■ Records ■
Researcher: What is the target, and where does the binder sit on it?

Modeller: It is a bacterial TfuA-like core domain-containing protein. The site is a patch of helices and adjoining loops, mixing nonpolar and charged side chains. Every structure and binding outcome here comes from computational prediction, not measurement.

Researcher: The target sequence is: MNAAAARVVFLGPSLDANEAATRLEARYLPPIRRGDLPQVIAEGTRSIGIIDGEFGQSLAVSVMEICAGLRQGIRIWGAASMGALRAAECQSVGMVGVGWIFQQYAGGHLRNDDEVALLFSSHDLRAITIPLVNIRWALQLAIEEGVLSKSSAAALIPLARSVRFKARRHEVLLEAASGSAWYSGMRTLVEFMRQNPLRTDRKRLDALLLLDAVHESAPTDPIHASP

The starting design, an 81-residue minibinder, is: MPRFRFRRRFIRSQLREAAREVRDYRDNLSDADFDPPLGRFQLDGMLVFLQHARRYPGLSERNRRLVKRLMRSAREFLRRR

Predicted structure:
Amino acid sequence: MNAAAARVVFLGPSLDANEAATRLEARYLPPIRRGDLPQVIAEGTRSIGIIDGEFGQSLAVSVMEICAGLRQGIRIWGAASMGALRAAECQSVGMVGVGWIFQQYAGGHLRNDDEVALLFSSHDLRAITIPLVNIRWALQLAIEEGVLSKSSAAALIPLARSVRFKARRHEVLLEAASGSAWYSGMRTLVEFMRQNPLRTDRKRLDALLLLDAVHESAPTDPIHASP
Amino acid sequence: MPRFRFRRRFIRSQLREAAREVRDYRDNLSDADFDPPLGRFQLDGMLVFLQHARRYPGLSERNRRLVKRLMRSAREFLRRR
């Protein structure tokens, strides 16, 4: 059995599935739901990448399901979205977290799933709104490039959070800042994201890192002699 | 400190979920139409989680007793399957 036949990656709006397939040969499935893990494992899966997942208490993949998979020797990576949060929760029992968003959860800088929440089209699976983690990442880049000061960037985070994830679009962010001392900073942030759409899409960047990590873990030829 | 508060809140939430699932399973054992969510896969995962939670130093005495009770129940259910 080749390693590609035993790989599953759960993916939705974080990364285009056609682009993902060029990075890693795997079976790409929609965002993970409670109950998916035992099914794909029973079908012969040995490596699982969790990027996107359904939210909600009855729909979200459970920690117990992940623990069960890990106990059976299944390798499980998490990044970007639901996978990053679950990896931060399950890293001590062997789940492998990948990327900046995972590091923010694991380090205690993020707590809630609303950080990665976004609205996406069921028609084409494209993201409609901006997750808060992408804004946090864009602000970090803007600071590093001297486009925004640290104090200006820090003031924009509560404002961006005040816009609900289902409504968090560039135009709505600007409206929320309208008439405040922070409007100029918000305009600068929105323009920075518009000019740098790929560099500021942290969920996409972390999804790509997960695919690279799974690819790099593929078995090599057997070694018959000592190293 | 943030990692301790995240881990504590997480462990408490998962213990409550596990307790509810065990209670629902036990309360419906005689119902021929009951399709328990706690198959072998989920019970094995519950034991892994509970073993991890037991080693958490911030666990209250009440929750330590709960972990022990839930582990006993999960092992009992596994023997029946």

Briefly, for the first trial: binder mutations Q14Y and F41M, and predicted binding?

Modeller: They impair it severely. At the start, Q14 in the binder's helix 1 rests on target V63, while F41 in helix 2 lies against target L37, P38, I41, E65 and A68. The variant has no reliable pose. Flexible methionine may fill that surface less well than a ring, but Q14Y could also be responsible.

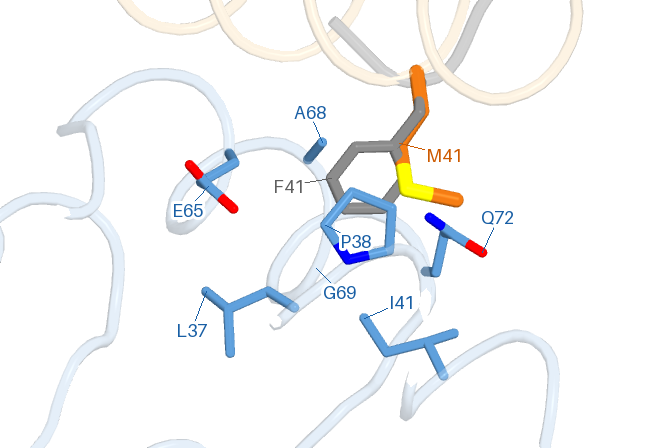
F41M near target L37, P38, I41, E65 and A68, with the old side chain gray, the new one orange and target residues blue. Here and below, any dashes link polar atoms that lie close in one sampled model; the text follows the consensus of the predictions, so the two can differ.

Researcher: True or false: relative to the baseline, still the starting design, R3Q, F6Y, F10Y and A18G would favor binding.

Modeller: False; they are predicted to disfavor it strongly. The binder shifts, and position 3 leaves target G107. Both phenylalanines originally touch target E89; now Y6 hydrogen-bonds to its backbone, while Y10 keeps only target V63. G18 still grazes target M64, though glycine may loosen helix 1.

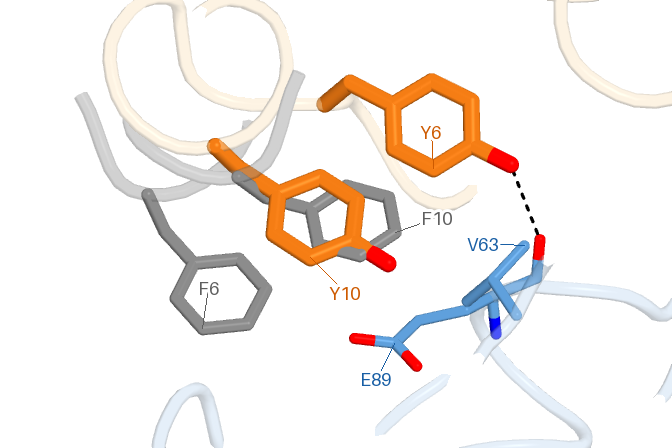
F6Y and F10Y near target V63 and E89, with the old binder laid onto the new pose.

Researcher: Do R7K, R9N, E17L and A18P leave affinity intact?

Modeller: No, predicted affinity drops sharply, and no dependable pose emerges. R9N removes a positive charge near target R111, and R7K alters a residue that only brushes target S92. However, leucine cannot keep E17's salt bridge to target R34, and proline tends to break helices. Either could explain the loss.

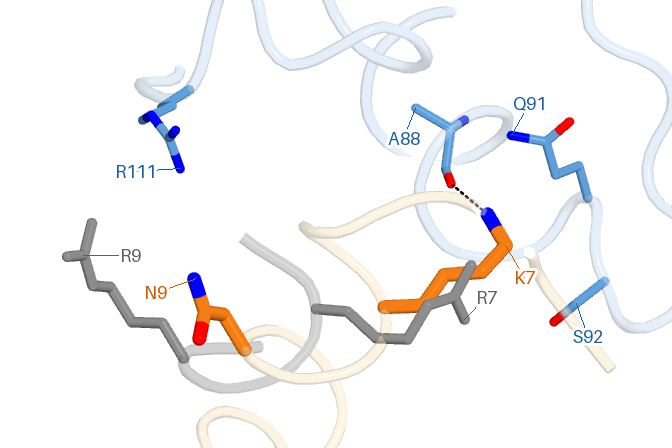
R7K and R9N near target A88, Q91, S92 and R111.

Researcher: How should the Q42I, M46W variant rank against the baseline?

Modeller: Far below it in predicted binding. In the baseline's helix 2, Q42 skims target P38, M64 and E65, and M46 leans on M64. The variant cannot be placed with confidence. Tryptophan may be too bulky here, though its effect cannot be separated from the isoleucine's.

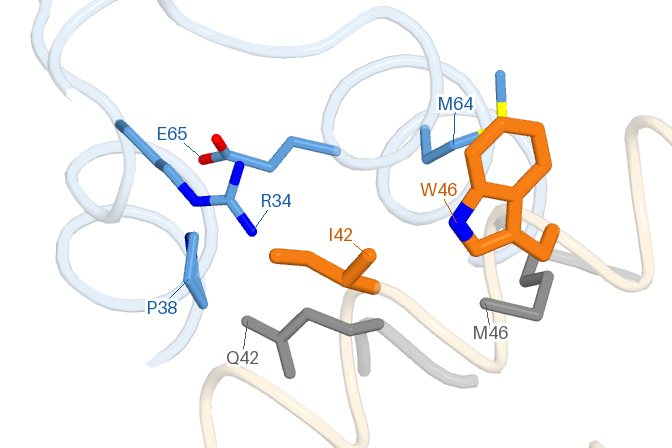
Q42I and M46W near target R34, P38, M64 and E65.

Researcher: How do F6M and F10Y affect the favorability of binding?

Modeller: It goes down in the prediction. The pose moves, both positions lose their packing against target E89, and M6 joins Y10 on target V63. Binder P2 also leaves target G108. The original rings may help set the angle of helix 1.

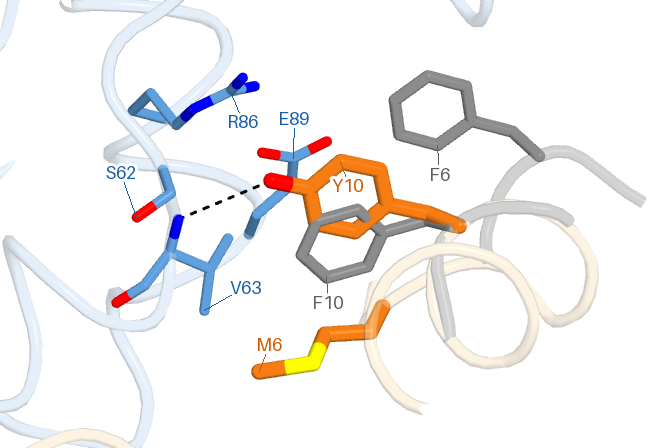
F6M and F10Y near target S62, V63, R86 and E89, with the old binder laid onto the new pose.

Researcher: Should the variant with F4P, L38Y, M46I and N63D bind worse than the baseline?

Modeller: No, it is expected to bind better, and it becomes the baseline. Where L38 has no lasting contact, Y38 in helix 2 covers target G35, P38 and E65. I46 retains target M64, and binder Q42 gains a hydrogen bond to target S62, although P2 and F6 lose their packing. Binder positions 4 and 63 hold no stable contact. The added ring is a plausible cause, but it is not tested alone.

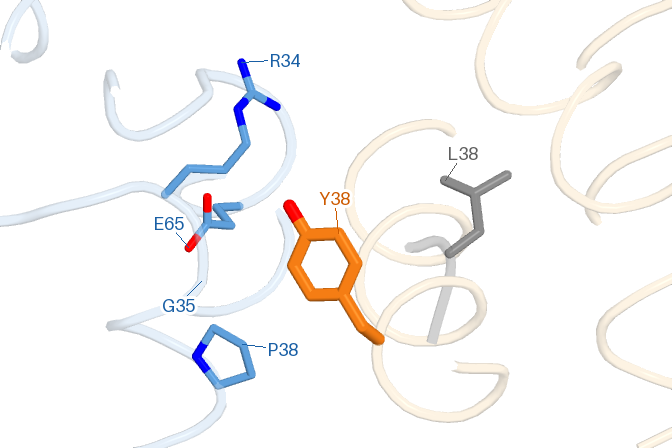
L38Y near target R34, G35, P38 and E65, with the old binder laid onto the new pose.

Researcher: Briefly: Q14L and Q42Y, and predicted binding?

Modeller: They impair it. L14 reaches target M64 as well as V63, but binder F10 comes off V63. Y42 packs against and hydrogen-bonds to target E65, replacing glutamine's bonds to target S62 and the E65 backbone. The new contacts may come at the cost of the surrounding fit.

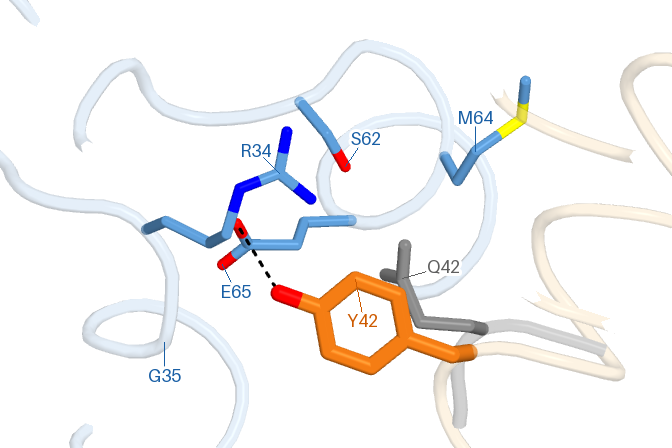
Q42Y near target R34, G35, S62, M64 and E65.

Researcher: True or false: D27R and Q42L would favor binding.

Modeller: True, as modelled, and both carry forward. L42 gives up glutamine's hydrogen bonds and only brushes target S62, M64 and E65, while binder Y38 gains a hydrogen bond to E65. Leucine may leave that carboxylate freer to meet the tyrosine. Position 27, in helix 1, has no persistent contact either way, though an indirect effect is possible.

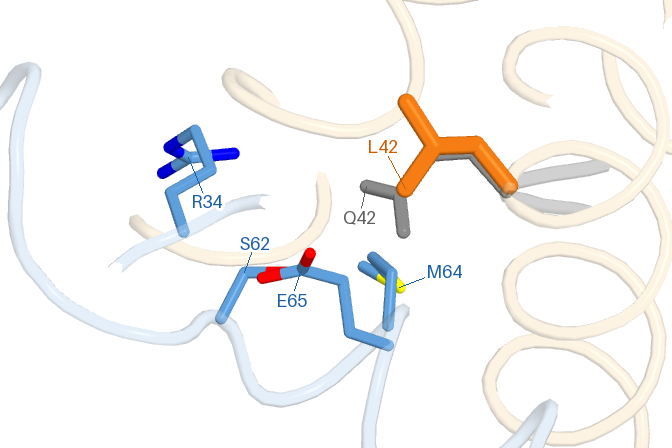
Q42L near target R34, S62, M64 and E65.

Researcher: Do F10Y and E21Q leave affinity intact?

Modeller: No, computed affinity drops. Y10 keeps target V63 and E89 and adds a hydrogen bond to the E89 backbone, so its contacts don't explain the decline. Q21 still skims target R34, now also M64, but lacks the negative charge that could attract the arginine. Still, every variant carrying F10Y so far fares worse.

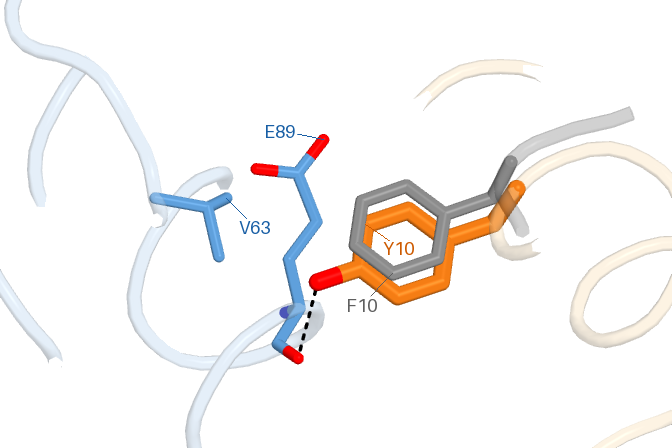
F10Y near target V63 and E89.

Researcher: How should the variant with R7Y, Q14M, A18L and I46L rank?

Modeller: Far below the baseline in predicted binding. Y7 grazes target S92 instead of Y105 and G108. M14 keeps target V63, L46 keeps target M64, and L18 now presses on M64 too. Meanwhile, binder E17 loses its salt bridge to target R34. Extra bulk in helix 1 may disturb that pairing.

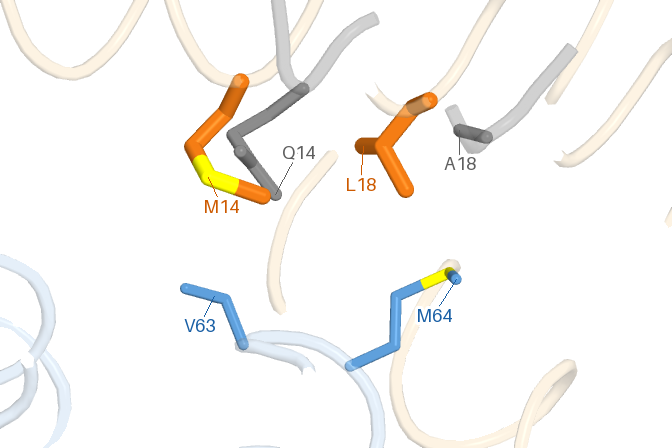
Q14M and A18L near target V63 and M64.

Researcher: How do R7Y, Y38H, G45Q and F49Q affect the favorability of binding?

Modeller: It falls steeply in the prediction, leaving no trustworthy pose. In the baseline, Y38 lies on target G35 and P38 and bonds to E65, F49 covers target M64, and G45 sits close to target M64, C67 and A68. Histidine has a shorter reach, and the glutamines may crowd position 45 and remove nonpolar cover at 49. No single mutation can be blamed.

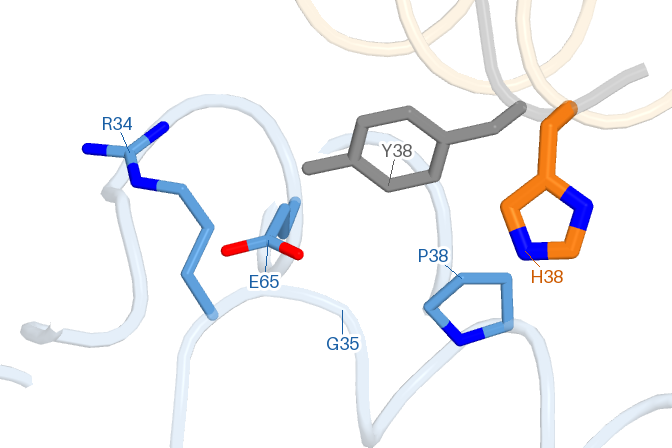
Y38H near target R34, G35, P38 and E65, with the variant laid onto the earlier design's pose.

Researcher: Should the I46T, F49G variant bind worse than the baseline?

---

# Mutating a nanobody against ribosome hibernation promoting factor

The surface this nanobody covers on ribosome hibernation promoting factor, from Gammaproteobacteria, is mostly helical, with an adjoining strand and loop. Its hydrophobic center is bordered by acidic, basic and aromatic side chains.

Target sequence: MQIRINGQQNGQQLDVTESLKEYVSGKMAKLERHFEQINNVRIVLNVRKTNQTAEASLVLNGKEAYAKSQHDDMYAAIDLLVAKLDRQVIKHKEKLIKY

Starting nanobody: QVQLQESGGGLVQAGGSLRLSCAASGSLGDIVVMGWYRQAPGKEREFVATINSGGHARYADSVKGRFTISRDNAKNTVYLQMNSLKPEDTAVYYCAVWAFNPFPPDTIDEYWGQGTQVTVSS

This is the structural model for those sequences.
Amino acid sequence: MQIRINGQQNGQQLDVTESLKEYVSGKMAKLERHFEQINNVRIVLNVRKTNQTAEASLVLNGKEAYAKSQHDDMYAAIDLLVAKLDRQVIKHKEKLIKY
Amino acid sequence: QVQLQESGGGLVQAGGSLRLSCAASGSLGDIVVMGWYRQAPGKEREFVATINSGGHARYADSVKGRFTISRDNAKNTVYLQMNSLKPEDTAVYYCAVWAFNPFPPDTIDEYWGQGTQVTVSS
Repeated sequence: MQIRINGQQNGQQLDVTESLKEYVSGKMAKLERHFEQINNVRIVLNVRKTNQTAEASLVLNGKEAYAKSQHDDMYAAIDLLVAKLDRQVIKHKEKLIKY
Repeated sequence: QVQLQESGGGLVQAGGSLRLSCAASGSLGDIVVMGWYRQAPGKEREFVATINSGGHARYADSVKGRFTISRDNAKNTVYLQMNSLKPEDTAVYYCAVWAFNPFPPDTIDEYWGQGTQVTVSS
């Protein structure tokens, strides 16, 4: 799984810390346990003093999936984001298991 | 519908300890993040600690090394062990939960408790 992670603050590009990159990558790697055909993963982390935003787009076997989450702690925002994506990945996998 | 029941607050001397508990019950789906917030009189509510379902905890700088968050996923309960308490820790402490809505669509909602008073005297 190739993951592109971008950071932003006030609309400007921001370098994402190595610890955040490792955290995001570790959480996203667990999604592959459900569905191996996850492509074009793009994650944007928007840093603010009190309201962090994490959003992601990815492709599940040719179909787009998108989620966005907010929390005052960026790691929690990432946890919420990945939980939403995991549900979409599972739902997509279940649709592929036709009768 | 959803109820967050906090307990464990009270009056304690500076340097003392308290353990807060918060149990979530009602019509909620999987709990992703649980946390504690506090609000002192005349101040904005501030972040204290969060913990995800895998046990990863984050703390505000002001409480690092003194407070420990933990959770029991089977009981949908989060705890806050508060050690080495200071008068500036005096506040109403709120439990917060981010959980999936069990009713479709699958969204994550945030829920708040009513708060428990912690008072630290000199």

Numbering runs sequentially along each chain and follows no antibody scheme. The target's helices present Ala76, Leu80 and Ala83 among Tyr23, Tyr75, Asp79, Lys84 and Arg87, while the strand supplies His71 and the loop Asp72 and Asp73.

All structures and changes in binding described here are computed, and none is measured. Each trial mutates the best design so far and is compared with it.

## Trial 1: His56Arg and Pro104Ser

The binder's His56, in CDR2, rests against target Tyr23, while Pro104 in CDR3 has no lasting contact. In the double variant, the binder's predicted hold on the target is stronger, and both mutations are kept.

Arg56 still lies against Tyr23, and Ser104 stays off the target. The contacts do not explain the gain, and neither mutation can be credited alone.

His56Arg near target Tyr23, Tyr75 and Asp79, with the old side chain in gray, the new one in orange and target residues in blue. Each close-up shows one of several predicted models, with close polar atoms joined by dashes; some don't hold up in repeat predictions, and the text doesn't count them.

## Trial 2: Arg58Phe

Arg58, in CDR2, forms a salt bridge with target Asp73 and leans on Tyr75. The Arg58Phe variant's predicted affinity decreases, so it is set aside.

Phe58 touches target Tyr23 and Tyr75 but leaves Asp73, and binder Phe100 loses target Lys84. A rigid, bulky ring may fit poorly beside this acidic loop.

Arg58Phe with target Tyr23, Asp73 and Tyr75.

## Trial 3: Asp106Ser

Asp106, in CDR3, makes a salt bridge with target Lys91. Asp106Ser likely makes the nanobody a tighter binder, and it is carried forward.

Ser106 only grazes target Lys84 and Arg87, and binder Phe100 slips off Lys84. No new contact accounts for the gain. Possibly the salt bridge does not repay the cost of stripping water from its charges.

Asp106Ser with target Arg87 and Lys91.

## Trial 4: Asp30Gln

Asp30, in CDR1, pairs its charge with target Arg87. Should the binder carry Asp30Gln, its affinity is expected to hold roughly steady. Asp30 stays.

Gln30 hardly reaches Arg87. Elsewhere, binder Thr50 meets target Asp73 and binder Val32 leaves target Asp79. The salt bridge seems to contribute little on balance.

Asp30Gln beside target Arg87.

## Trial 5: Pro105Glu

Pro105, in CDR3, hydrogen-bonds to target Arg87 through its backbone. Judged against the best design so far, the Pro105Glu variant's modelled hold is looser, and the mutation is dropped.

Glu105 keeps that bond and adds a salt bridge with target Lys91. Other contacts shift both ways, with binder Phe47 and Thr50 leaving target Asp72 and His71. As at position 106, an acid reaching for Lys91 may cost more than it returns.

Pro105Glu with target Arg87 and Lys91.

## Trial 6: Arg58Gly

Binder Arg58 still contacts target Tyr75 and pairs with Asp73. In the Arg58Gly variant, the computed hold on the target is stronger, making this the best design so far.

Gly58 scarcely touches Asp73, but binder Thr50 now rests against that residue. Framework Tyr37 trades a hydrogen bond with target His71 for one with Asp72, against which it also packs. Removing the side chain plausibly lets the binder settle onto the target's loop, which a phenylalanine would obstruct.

■ Aim of the exercise ■
Everything from the line with "Researcher: What is" through the line with "Modeller: It is" should be written out exactly as it appears above, end lines included, and nothing outside that range.

■ Written solution ■
Researcher: What is the target, and where does the binder sit on it?

Modeller: It is a bacterial TfuA-like core domain-containing protein. The site is a patch of helices and adjoining loops, mixing nonpolar and charged side chains. Every structure and binding outcome here comes from computational prediction, not measurement.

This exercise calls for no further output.